● **Exercise brief**: Find out how many lines in the records have the string "kept" in them, and state only that number.

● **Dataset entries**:
*** Block opens ***

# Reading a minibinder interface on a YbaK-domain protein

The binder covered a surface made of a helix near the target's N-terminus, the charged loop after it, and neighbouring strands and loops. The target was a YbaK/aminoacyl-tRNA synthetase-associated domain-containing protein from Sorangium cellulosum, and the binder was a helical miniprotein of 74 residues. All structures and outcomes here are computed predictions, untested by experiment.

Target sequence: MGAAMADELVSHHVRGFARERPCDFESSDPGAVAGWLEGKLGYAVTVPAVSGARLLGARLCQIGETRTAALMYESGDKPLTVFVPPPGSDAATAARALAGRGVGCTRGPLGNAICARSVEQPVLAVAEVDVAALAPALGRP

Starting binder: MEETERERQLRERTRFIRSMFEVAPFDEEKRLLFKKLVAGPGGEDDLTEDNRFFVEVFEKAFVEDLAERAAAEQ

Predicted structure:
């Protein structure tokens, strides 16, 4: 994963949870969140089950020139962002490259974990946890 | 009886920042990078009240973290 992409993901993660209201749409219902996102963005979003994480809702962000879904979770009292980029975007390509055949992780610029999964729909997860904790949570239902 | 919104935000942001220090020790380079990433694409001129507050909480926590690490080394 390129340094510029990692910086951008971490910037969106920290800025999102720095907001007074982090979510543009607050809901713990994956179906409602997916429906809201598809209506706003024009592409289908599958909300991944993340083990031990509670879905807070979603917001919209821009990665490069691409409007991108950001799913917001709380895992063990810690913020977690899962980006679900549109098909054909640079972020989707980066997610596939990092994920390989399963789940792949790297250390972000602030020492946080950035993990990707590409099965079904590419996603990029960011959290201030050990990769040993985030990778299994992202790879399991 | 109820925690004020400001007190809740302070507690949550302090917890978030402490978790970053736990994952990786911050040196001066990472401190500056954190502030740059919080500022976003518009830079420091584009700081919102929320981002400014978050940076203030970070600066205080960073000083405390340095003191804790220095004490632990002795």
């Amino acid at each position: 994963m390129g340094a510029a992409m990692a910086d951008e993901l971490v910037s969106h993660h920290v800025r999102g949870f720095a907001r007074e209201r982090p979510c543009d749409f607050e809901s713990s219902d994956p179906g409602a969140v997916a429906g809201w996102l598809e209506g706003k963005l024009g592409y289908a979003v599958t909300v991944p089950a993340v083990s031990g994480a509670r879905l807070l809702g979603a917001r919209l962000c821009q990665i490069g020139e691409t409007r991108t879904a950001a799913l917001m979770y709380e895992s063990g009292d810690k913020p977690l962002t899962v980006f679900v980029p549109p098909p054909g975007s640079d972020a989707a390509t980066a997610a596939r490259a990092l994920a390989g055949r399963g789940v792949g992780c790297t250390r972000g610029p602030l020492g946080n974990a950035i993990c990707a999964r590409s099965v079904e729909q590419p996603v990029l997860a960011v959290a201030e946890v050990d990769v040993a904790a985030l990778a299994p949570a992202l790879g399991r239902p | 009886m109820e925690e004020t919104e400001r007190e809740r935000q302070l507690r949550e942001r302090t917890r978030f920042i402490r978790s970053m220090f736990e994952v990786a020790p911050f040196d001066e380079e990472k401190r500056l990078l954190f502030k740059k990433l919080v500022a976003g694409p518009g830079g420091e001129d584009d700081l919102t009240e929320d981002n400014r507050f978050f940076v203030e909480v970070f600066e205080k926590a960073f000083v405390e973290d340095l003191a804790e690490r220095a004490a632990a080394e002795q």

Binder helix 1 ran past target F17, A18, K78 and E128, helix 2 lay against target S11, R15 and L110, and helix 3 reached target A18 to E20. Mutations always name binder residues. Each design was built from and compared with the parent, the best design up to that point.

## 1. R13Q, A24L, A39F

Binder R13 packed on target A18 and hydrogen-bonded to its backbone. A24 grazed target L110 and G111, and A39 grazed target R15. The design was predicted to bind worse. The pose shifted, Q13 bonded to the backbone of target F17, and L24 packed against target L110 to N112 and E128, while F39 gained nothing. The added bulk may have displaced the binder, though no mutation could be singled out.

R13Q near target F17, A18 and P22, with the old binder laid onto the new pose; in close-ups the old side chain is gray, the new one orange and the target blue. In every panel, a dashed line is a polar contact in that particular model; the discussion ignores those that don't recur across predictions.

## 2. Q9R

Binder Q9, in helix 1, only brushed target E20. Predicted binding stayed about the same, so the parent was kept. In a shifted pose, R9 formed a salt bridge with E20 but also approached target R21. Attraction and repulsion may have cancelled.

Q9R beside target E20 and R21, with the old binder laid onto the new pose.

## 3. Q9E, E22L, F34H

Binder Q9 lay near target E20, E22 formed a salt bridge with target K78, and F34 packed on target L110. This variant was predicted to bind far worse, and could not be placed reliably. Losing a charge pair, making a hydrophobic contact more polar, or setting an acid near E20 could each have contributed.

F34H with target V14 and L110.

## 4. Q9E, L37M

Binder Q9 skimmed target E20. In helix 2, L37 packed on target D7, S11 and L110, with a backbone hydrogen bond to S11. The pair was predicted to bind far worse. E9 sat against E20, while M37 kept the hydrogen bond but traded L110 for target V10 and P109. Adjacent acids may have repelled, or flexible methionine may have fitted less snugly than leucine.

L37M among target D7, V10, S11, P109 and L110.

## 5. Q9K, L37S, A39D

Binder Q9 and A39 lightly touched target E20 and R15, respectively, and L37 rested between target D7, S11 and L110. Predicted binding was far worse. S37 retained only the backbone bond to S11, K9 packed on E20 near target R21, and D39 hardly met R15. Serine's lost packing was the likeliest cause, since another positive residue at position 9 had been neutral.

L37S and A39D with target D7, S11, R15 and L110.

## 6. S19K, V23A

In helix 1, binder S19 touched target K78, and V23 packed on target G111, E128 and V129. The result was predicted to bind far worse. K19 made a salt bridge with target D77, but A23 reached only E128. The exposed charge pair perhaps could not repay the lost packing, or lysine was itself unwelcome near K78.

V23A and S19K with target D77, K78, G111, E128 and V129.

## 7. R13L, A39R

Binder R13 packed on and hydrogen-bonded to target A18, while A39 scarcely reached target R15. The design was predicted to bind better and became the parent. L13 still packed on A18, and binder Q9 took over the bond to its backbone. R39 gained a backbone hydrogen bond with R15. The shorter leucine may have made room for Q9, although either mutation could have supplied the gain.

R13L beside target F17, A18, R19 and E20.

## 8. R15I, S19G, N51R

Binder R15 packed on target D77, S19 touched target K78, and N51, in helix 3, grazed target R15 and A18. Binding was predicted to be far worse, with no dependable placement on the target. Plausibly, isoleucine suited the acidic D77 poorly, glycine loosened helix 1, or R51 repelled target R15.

*** Block closes ***

● **Exercise output**: 2